• YOUR INSTRUCTIONS:
What is needed is a faithful transcription of all the data below, pictures excluded.

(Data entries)

○ ○ ○ ○ ○

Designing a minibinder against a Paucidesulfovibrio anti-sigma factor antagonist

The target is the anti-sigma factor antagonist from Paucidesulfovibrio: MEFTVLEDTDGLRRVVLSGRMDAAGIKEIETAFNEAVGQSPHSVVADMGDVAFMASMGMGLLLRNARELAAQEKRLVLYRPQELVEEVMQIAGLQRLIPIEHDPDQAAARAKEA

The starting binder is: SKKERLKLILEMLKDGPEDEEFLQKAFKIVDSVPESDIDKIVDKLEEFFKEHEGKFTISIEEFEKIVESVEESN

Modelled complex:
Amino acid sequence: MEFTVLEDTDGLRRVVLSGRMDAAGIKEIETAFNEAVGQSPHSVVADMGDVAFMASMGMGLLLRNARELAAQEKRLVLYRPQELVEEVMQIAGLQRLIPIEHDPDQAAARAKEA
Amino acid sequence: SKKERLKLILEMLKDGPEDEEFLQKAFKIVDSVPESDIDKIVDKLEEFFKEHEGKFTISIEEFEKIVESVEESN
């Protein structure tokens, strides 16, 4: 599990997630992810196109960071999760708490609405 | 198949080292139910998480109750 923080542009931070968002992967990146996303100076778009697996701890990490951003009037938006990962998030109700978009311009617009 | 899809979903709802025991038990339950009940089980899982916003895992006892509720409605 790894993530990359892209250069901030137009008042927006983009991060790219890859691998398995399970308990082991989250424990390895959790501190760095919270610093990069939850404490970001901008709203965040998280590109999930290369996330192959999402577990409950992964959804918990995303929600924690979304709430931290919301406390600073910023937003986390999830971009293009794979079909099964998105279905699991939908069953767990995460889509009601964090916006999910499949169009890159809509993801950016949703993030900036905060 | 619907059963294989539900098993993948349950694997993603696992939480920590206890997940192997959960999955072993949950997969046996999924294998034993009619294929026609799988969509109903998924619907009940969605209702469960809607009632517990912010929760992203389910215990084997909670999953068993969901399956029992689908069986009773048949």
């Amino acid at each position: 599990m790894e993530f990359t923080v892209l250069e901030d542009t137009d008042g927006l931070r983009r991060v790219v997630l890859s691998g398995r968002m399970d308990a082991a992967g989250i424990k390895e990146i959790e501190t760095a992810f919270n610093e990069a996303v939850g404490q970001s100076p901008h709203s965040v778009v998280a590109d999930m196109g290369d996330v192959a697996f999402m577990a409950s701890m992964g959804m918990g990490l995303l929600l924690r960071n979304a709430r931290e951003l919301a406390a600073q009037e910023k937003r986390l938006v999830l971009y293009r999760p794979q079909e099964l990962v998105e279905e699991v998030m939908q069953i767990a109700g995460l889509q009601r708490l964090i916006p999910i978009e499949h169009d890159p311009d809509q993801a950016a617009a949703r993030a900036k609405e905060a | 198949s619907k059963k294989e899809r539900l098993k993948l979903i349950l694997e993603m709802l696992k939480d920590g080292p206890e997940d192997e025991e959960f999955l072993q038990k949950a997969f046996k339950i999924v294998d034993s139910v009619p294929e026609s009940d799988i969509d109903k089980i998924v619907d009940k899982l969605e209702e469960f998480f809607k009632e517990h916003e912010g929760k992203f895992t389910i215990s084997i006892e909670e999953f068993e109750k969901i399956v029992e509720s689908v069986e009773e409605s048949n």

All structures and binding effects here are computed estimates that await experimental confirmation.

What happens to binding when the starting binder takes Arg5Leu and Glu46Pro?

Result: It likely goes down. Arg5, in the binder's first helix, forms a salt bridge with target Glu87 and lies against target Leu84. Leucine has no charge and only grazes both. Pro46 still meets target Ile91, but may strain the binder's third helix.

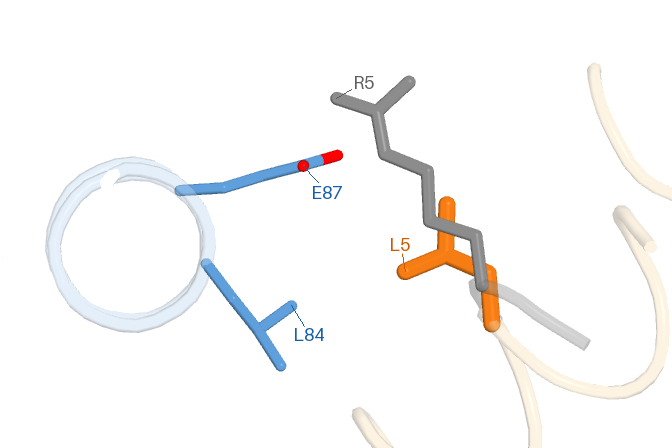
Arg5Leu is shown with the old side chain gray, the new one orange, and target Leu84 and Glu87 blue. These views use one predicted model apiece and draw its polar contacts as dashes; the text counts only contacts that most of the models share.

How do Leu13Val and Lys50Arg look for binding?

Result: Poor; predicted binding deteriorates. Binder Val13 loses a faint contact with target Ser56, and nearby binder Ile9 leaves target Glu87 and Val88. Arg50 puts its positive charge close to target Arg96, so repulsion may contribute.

○ ○ ○ ○ ○

• SOLUTION TO THIS TASK:
Designing a minibinder against a Paucidesulfovibrio anti-sigma factor antagonist

The target is the anti-sigma factor antagonist from Paucidesulfovibrio: MEFTVLEDTDGLRRVVLSGRMDAAGIKEIETAFNEAVGQSPHSVVADMGDVAFMASMGMGLLLRNARELAAQEKRLVLYRPQELVEEVMQIAGLQRLIPIEHDPDQAAARAKEA

The starting binder is: SKKERLKLILEMLKDGPEDEEFLQKAFKIVDSVPESDIDKIVDKLEEFFKEHEGKFTISIEEFEKIVESVEESN

Modelled complex:
Amino acid sequence: MEFTVLEDTDGLRRVVLSGRMDAAGIKEIETAFNEAVGQSPHSVVADMGDVAFMASMGMGLLLRNARELAAQEKRLVLYRPQELVEEVMQIAGLQRLIPIEHDPDQAAARAKEA
Amino acid sequence: SKKERLKLILEMLKDGPEDEEFLQKAFKIVDSVPESDIDKIVDKLEEFFKEHEGKFTISIEEFEKIVESVEESN
């Protein structure tokens, strides 16, 4: 599990997630992810196109960071999760708490609405 | 198949080292139910998480109750 923080542009931070968002992967990146996303100076778009697996701890990490951003009037938006990962998030109700978009311009617009 | 899809979903709802025991038990339950009940089980899982916003895992006892509720409605 790894993530990359892209250069901030137009008042927006983009991060790219890859691998398995399970308990082991989250424990390895959790501190760095919270610093990069939850404490970001901008709203965040998280590109999930290369996330192959999402577990409950992964959804918990995303929600924690979304709430931290919301406390600073910023937003986390999830971009293009794979079909099964998105279905699991939908069953767990995460889509009601964090916006999910499949169009890159809509993801950016949703993030900036905060 | 619907059963294989539900098993993948349950694997993603696992939480920590206890997940192997959960999955072993949950997969046996999924294998034993009619294929026609799988969509109903998924619907009940969605209702469960809607009632517990912010929760992203389910215990084997909670999953068993969901399956029992689908069986009773048949």
């Amino acid at each position: 599990m790894e993530f990359t923080v892209l250069e901030d542009t137009d008042g927006l931070r983009r991060v790219v997630l890859s691998g398995r968002m399970d308990a082991a992967g989250i424990k390895e990146i959790e501190t760095a992810f919270n610093e990069a996303v939850g404490q970001s100076p901008h709203s965040v778009v998280a590109d999930m196109g290369d996330v192959a697996f999402m577990a409950s701890m992964g959804m918990g990490l995303l929600l924690r960071n979304a709430r931290e951003l919301a406390a600073q009037e910023k937003r986390l938006v999830l971009y293009r999760p794979q079909e099964l990962v998105e279905e699991v998030m939908q069953i767990a109700g995460l889509q009601r708490l964090i916006p999910i978009e499949h169009d890159p311009d809509q993801a950016a617009a949703r993030a900036k609405e905060a | 198949s619907k059963k294989e899809r539900l098993k993948l979903i349950l694997e993603m709802l696992k939480d920590g080292p206890e997940d192997e025991e959960f999955l072993q038990k949950a997969f046996k339950i999924v294998d034993s139910v009619p294929e026609s009940d799988i969509d109903k089980i998924v619907d009940k899982l969605e209702e469960f998480f809607k009632e517990h916003e912010g929760k992203f895992t389910i215990s084997i006892e909670e999953f068993e109750k969901i399956v029992e509720s689908v069986e009773e409605s048949n």

All structures and binding effects here are computed estimates that await experimental confirmation.

What happens to binding when the starting binder takes Arg5Leu and Glu46Pro?

Result: It likely goes down. Arg5, in the binder's first helix, forms a salt bridge with target Glu87 and lies against target Leu84. Leucine has no charge and only grazes both. Pro46 still meets target Ile91, but may strain the binder's third helix.

Arg5Leu is shown with the old side chain gray, the new one orange, and target Leu84 and Glu87 blue. These views use one predicted model apiece and draw its polar contacts as dashes; the text counts only contacts that most of the models share.

How do Leu13Val and Lys50Arg look for binding?

Result: Poor; predicted binding deteriorates. Binder Val13 loses a faint contact with target Ser56, and nearby binder Ile9 leaves target Glu87 and Val88. Arg50 puts its positive charge close to target Arg96, so repulsion may contribute.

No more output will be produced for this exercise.